We are calculating the present value of a future cash flow. This will be calculated as follows:
PV = $10,000/(1.08)^5 = $6805.83
This means that if you invest 46805.83 now for 5 years at 8% interest rate per annum, you will receive $10,000 at the end of 5 years.
A common assumption in both the above problems was that the frequency of compounding was annual. That is, the interest is compounded only annually. However, this is not always the case. The frequency of compounding could be anything, most commonly being, monthly, quarterly, semi-annually, or annually. Let’s look at how our future value and present value will change if we use a different frequency of compounding.
Example 1 (With Quarterly Compounding)
In our first example, if the compounding frequency was quarterly, then how much will our investment grow to?
Step 1: Calculate the quarterly rate
Quarterly rate = 6%/4 = 1.5%
Step 2: Calculate number of compounding periods
Compounding periods = 3 years * 4 = 12 periods
Step 3: Calculate Future Value
FV = $2,000*(1.015)^12 = $2391.24
As you can see, the future value based quarterly compounding is more than future value based on annual compounding.
Note that we could also calculate the effective annual yield and then calculate future value as shown below:
EAY = (1.015)^4 – 1 = 6.13635%
FV = $2,000(1.0613635)^3 -1 = $2,391.24
Note that both the methods produce same results.

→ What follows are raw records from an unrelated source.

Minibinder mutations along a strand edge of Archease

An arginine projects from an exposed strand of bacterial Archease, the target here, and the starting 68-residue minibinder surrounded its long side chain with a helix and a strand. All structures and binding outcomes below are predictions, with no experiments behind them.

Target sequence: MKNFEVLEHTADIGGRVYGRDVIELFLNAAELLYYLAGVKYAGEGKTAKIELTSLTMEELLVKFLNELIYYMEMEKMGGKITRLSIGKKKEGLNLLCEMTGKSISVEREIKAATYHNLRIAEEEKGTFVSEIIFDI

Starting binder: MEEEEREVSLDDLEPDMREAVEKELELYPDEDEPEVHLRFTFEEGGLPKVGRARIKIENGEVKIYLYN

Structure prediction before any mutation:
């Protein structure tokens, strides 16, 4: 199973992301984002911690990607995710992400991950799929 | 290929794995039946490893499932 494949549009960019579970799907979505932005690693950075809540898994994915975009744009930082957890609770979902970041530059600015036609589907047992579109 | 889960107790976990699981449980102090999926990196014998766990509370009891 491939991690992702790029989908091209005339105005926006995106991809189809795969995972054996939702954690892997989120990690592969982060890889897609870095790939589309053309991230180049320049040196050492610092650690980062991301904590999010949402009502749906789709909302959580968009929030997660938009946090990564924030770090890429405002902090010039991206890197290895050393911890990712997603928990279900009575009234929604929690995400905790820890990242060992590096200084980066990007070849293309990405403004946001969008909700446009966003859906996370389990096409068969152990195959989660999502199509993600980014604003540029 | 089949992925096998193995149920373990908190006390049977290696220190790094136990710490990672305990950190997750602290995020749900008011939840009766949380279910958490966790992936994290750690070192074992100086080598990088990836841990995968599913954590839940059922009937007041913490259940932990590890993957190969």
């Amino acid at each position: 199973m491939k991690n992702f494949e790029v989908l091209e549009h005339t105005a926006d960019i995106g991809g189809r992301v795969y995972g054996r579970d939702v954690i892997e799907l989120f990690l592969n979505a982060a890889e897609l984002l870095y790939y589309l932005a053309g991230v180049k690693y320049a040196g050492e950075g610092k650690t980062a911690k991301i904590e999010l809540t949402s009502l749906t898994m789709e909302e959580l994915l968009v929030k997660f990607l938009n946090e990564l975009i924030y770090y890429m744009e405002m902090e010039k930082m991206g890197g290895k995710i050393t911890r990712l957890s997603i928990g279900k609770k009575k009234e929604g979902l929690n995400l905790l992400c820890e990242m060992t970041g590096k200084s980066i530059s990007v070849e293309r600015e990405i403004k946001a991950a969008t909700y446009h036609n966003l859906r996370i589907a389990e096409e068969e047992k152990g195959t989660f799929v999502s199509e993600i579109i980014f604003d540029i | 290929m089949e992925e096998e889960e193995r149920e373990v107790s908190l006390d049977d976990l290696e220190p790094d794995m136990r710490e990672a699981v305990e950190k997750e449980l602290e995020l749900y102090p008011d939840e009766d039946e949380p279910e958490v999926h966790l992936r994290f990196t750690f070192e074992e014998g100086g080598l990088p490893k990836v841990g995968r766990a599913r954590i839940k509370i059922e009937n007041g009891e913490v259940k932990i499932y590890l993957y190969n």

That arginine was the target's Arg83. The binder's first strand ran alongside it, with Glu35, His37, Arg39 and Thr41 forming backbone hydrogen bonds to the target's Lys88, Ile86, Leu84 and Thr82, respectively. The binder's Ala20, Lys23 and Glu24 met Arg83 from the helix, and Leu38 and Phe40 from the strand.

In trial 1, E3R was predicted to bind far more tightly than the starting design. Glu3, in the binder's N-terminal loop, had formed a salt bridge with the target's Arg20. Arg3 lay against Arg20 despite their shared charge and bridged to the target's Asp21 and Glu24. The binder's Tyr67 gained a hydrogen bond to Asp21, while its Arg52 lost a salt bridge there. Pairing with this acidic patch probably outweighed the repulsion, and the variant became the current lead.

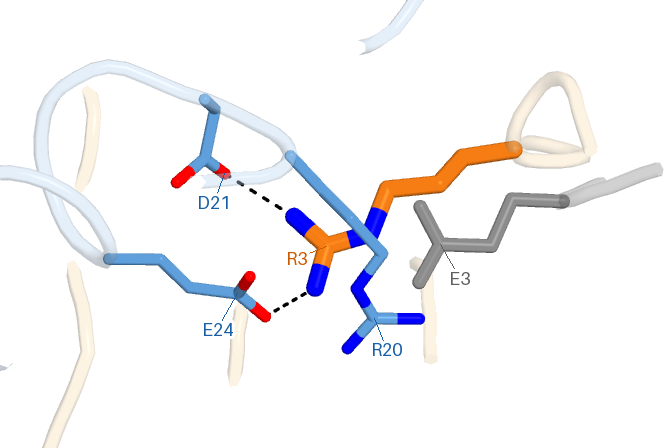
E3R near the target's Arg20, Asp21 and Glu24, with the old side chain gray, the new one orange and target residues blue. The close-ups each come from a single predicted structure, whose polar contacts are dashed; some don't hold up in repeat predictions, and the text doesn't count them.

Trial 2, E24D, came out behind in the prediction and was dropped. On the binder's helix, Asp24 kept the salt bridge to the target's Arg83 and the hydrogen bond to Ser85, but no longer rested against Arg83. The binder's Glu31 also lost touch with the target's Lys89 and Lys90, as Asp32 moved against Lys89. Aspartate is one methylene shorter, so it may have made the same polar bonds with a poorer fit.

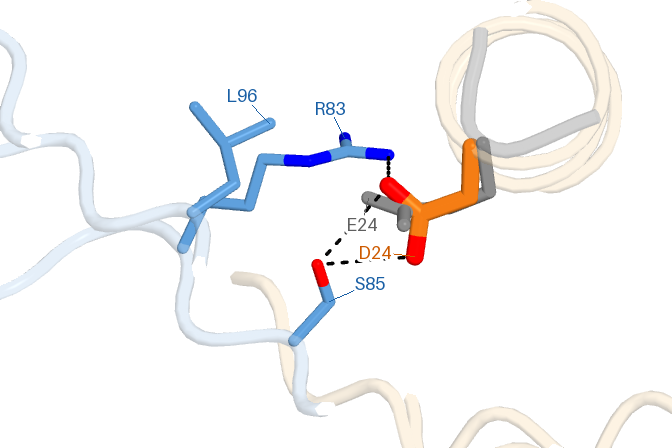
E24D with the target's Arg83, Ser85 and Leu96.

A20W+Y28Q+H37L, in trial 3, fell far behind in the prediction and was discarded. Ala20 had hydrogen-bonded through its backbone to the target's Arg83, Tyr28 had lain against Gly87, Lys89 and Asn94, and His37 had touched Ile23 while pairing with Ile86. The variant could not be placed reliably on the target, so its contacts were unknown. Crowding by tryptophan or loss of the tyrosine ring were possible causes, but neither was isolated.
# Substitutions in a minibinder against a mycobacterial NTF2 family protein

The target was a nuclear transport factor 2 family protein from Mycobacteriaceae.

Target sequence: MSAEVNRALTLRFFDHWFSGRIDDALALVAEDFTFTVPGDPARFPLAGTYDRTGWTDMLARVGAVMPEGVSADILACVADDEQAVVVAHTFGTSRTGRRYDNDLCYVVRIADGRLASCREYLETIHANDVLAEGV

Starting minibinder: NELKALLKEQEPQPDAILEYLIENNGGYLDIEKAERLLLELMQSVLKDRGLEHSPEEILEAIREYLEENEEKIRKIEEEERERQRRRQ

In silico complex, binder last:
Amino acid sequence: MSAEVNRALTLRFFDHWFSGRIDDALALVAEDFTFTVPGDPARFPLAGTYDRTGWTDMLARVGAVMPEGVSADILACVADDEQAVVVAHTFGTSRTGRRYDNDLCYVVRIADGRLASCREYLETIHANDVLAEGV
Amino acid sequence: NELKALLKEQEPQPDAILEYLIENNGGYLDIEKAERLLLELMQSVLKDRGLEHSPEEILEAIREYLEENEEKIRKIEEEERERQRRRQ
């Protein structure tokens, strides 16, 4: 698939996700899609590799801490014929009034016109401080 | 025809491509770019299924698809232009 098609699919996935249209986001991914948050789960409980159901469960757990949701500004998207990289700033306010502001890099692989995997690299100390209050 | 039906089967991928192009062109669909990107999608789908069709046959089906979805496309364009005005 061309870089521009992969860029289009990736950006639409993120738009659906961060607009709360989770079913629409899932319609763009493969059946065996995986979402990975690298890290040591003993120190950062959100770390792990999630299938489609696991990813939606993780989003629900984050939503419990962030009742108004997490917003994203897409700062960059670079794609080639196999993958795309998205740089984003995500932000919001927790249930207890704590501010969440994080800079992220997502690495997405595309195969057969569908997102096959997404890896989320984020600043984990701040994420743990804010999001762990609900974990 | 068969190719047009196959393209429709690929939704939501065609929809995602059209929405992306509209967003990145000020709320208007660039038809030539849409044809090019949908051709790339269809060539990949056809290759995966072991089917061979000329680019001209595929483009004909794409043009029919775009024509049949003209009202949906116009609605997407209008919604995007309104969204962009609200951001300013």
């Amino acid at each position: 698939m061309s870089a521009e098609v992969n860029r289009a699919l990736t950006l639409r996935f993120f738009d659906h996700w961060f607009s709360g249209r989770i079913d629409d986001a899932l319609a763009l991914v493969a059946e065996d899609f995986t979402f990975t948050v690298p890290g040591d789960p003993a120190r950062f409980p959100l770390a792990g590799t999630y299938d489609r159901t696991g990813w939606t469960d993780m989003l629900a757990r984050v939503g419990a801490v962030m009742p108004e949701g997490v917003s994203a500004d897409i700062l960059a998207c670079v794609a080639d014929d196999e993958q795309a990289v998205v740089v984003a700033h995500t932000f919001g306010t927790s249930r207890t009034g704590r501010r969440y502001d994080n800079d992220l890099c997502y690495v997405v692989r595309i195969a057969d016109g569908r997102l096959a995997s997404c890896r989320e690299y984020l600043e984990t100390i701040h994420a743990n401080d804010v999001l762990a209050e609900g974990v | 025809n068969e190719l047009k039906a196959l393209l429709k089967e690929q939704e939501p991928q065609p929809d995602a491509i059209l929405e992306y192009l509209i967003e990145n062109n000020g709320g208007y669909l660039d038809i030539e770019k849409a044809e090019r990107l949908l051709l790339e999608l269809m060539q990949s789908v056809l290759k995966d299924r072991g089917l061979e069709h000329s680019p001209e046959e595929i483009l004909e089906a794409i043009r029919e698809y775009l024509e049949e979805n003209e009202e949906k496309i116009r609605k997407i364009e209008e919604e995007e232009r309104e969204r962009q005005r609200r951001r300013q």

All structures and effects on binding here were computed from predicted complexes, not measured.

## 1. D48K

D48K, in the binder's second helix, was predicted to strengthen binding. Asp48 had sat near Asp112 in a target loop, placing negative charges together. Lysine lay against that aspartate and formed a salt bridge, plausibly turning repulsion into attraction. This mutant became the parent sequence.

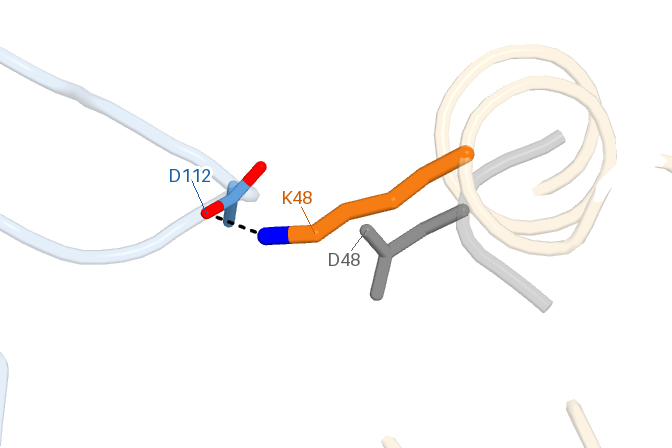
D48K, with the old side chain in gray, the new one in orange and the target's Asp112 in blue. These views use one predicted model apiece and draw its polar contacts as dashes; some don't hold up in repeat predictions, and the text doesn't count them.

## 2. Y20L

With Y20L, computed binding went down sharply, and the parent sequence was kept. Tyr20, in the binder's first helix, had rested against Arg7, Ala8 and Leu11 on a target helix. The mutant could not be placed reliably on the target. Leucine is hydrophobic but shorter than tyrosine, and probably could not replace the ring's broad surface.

Example 2 (With Monthly Compounding)
In our second example, if the compounding frequency was monthly, how much should we invest now to reach our target of $10,000 in 5 years with an annual interest rate of 8%?
The monthly rate is 8%/12 = 0.667% and the number of compounding periods is 5*12 = 60.
PV = $10,000/(1.00667)^60 = $6710.77
As you can see, with monthly compounding we need to invest less to reach our target.